== WHAT NEEDS TO BE DONE ==
Take the records below and retype them line by line, from the first line through the one containing "Here is the"; stop there.

─── SUPPLIED MATERIAL

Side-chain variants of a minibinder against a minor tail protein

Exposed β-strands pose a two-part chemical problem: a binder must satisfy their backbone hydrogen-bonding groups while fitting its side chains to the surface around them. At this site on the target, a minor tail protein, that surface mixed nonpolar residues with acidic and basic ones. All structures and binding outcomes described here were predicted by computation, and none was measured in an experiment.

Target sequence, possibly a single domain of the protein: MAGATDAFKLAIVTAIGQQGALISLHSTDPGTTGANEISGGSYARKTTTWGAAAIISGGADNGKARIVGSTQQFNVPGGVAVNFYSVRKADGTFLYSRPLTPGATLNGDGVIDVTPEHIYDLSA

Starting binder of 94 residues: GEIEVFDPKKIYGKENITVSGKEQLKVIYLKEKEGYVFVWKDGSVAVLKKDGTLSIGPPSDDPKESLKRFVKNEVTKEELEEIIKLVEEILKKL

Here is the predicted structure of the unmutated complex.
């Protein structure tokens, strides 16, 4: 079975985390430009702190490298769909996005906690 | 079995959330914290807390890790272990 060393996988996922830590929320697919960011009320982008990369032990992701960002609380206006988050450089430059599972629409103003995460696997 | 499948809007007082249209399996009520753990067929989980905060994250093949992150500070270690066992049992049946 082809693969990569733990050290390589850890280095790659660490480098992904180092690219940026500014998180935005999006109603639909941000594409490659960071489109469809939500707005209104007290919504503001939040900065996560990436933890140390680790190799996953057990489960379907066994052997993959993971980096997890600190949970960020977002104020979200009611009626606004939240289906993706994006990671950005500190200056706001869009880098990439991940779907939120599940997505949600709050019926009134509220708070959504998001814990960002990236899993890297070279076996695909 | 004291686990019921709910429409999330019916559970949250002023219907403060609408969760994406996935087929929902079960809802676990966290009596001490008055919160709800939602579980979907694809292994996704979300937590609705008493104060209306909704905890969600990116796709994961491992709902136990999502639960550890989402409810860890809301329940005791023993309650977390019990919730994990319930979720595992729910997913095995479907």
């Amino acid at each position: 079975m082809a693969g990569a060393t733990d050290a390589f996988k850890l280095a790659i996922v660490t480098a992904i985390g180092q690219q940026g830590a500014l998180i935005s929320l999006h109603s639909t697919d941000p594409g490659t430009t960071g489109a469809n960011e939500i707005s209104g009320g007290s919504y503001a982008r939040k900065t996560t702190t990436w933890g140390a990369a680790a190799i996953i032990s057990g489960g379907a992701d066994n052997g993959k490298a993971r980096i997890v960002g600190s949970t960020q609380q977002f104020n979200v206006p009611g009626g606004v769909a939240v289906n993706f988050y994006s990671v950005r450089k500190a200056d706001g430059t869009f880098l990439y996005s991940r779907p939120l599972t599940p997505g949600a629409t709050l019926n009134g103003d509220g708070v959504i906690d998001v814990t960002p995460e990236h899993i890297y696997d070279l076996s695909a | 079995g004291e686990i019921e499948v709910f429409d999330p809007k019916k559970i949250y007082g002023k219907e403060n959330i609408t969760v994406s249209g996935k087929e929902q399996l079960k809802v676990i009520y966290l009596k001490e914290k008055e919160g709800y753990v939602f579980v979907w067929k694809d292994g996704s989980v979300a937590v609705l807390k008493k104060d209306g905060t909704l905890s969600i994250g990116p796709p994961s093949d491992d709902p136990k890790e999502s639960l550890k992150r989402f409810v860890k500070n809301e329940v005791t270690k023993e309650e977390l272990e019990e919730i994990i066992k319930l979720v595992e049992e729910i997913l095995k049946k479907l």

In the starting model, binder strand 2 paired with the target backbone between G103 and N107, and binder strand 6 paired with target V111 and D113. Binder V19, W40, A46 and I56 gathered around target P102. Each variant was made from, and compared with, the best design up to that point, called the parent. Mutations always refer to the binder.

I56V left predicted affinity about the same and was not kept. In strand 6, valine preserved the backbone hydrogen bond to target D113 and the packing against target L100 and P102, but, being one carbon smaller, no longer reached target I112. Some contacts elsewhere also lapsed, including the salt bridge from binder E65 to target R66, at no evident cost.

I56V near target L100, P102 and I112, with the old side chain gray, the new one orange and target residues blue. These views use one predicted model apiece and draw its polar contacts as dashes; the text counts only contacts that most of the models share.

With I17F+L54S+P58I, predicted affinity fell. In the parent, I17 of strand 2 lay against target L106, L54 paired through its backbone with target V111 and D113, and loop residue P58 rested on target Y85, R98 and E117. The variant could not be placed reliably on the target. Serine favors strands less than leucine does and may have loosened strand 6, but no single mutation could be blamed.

──────

== COMPLETED EXERCISE ==
Side-chain variants of a minibinder against a minor tail protein

Exposed β-strands pose a two-part chemical problem: a binder must satisfy their backbone hydrogen-bonding groups while fitting its side chains to the surface around them. At this site on the target, a minor tail protein, that surface mixed nonpolar residues with acidic and basic ones. All structures and binding outcomes described here were predicted by computation, and none was measured in an experiment.

Target sequence, possibly a single domain of the protein: MAGATDAFKLAIVTAIGQQGALISLHSTDPGTTGANEISGGSYARKTTTWGAAAIISGGADNGKARIVGSTQQFNVPGGVAVNFYSVRKADGTFLYSRPLTPGATLNGDGVIDVTPEHIYDLSA

Starting binder of 94 residues: GEIEVFDPKKIYGKENITVSGKEQLKVIYLKEKEGYVFVWKDGSVAVLKKDGTLSIGPPSDDPKESLKRFVKNEVTKEELEEIIKLVEEILKKL

Here is the predicted structure of the unmutated complex.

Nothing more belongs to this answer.